- Developer: IBM; Microsoft;
- OS family: OS/2
- Working state: Discontinued
- Source model: Closed source
- Initial release: 1988; 37 years ago
- Final release: 5.1 / 1999; 26 years ago
- Marketing target: Local area networks
- License: Proprietary
- Preceded by: IBM PC LAN Program

= IBM LAN Server =

IBM LAN Server is a discontinued network operating system introduced by International Business Machines (IBM) in 1988. LAN Server started as a close cousin of Microsoft's LAN Manager and first shipped in early 1988. It was originally designed to run on top of Operating System/2 (OS/2) Extended Edition.

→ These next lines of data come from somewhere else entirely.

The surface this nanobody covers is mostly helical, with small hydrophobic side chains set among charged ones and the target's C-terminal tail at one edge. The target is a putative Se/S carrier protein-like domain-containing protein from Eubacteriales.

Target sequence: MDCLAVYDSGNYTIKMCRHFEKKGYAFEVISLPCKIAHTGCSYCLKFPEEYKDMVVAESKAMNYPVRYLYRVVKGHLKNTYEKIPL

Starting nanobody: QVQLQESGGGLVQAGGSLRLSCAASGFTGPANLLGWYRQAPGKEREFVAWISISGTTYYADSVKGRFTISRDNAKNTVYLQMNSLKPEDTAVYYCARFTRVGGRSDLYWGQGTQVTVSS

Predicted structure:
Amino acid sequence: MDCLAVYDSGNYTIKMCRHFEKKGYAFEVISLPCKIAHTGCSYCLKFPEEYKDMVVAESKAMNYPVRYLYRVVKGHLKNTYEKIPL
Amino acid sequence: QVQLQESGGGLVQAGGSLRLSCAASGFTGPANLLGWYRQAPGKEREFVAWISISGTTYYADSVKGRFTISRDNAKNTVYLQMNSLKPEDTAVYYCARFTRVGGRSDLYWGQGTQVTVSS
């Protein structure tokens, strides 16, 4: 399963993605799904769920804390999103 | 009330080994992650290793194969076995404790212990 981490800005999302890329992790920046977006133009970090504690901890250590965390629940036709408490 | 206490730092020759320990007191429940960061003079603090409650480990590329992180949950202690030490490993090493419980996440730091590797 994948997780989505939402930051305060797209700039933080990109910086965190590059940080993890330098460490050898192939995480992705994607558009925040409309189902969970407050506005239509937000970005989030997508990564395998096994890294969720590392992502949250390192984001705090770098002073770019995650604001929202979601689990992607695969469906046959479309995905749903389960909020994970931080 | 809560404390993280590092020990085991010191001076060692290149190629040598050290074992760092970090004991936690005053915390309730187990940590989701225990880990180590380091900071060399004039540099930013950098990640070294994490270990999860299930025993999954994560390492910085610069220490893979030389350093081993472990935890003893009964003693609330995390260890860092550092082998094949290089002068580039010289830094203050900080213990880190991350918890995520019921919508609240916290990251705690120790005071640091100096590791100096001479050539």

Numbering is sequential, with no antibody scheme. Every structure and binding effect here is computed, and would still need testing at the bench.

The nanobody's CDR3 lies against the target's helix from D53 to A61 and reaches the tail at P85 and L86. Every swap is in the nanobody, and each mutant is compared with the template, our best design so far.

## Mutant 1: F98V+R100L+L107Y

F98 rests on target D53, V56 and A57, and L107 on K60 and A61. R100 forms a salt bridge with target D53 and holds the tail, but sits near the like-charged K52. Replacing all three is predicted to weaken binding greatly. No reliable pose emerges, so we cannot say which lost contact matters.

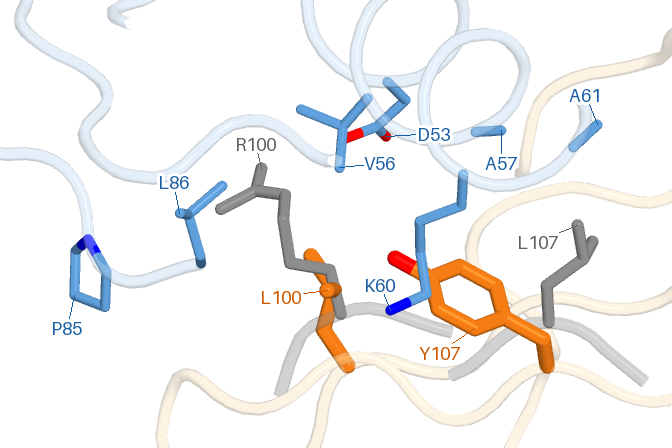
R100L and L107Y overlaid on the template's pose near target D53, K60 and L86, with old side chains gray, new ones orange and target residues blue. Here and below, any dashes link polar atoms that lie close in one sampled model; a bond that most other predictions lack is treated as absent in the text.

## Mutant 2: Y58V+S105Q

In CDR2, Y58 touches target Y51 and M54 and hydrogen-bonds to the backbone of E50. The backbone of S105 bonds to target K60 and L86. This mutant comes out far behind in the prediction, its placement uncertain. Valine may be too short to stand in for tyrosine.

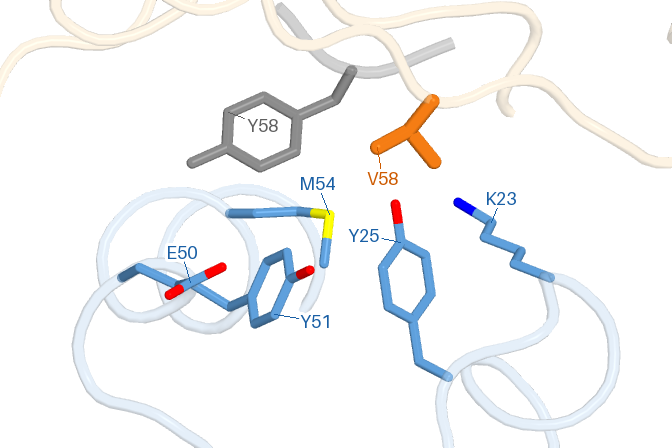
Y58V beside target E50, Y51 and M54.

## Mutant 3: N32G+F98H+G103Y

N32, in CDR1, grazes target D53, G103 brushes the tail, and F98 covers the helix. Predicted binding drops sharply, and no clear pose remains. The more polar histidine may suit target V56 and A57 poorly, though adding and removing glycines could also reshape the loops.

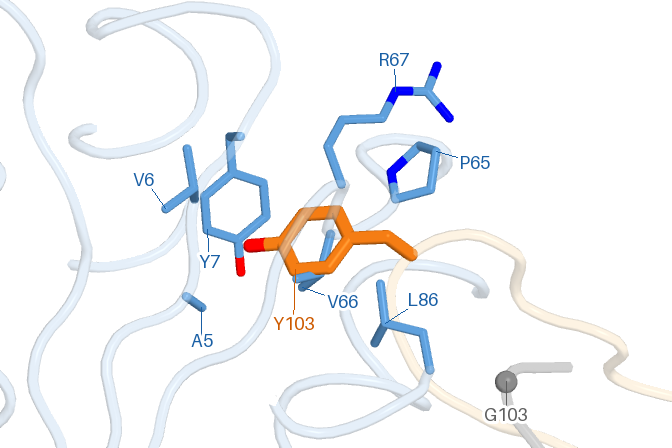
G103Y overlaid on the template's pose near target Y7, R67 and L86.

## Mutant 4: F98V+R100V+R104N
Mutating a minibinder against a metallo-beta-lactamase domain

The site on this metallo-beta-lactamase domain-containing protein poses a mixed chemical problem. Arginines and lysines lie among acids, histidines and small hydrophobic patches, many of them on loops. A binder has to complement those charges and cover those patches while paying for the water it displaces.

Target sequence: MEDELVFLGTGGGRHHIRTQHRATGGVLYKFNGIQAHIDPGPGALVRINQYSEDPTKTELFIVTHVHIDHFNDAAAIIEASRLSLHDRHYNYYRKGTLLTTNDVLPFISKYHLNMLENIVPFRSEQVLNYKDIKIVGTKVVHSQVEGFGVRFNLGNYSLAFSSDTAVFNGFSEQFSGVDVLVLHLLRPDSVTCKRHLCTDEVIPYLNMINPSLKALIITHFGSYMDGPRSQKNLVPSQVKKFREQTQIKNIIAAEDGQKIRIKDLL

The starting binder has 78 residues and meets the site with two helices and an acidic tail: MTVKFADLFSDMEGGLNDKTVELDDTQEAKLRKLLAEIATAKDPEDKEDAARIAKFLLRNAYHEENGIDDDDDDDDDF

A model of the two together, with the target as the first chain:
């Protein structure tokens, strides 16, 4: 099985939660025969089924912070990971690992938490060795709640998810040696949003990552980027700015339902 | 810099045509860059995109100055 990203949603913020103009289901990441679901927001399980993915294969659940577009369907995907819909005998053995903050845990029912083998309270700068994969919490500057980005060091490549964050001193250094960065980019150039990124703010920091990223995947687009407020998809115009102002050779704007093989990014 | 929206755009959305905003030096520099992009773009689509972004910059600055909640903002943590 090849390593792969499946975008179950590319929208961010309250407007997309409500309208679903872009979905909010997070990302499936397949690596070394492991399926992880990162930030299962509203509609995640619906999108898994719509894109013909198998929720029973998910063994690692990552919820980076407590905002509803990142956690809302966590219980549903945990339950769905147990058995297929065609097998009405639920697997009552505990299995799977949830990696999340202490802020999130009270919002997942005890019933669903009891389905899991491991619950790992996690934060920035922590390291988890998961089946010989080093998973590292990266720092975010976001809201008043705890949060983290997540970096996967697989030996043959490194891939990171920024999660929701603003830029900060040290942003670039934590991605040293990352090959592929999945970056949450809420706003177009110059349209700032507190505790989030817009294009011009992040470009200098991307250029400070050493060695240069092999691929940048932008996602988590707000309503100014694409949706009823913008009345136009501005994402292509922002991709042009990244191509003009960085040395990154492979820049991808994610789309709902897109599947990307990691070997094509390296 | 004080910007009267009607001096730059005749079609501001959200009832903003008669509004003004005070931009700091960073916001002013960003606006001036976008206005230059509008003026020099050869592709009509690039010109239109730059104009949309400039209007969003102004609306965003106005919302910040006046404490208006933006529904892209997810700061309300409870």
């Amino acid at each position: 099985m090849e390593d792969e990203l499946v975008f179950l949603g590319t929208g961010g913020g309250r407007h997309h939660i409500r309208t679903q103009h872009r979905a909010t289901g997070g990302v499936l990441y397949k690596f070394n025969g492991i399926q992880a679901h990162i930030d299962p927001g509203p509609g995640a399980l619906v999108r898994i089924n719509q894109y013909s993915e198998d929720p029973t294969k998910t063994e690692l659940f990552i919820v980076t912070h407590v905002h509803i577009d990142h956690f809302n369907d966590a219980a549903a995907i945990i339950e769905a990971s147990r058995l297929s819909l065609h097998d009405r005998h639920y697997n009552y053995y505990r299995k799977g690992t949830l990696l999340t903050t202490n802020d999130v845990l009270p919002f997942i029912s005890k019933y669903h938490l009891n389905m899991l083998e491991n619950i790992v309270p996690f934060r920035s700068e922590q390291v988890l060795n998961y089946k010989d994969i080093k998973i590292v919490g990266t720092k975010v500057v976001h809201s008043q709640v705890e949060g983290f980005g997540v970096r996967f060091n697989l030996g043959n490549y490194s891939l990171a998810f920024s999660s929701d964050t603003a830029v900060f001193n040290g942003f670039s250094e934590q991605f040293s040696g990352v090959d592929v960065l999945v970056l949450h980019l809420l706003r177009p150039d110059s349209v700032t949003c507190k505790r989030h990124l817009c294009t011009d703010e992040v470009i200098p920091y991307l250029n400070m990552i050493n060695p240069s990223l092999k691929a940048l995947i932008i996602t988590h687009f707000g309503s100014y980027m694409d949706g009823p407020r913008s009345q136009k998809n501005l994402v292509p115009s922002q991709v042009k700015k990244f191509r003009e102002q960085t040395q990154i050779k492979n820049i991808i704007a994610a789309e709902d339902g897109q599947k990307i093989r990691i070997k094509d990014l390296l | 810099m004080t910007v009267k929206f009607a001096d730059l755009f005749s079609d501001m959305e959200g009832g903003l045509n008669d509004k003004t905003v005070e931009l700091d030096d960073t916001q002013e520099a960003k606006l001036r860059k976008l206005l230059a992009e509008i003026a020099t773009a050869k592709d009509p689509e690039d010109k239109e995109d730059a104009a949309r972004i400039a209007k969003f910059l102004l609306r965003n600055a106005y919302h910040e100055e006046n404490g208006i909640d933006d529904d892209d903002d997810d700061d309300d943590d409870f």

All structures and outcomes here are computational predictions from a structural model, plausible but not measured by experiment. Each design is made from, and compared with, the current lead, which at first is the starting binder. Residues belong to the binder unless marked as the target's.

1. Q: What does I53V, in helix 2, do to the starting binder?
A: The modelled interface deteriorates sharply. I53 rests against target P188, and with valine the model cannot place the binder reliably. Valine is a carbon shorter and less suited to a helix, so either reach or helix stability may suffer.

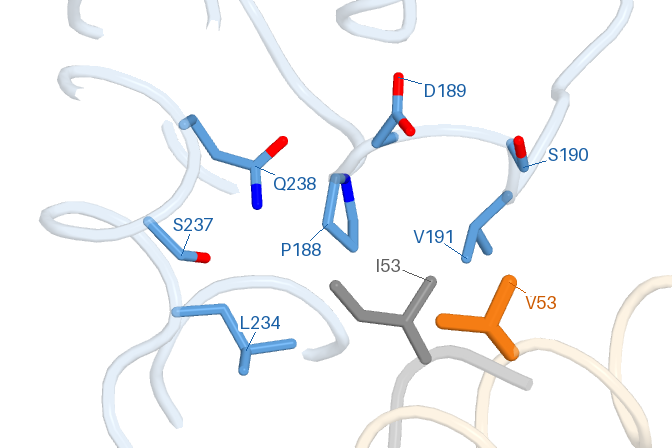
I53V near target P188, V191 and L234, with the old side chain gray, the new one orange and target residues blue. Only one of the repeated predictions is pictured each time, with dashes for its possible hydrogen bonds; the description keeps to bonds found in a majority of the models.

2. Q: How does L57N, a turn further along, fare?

The network client was called IBM LAN Requester and was included with OS/2 EE 1.1 by default. (Eventually IBM shipped other clients and supported yet more. Examples include the IBM OS/2 File/Print Client, IBM OS/2 Peer, and client software for Microsoft Windows.) Here the short term LAN Server refers to the IBM OS/2 LAN Server product. There were also LAN Server products for other operating systems, notably AIX—now called Fast Connect—and OS/400.

==Version history==

| Version no. | Year | Notes |
|---|---|---|
| 1.0 | 1988 | for OS/2 EE 1.0 |
| 1.2 | 1990 | for OS/2 EE 1.2 |
| 1.3 | 1991 | for OS/2 EE 1.3 |
| 2.0 | 1992 | related to LAN Manager 2.0 |
| 3.0 | 1993 | Entry and Advanced versions (no LAN Manager "cousin" from here on) |
| 4.0 | 1994 | Entry and Advanced versions, new object-oriented user interface |
| 5.0 | 1996 | included in OS/2 Warp Server |
| 5.1 | 1999 | included in OS/2 Warp Server for e-business |

Predecessors included IBM PC LAN Program (PCLP). Variants included LAN Server Ultimedia (optimized for network delivery of multimedia files) and LAN On-Demand. Add-ons included Directory and Security Server, Print Services Facility/2 (later known as Advanced Printing), Novell NetWare for OS/2, and LAN Server for Macintosh.

==Innovations==
LAN Server pioneered certain file and print sharing concepts such as domains (and domain controllers), networked COM ports, domain aliases, and automatic printer driver selection and installation.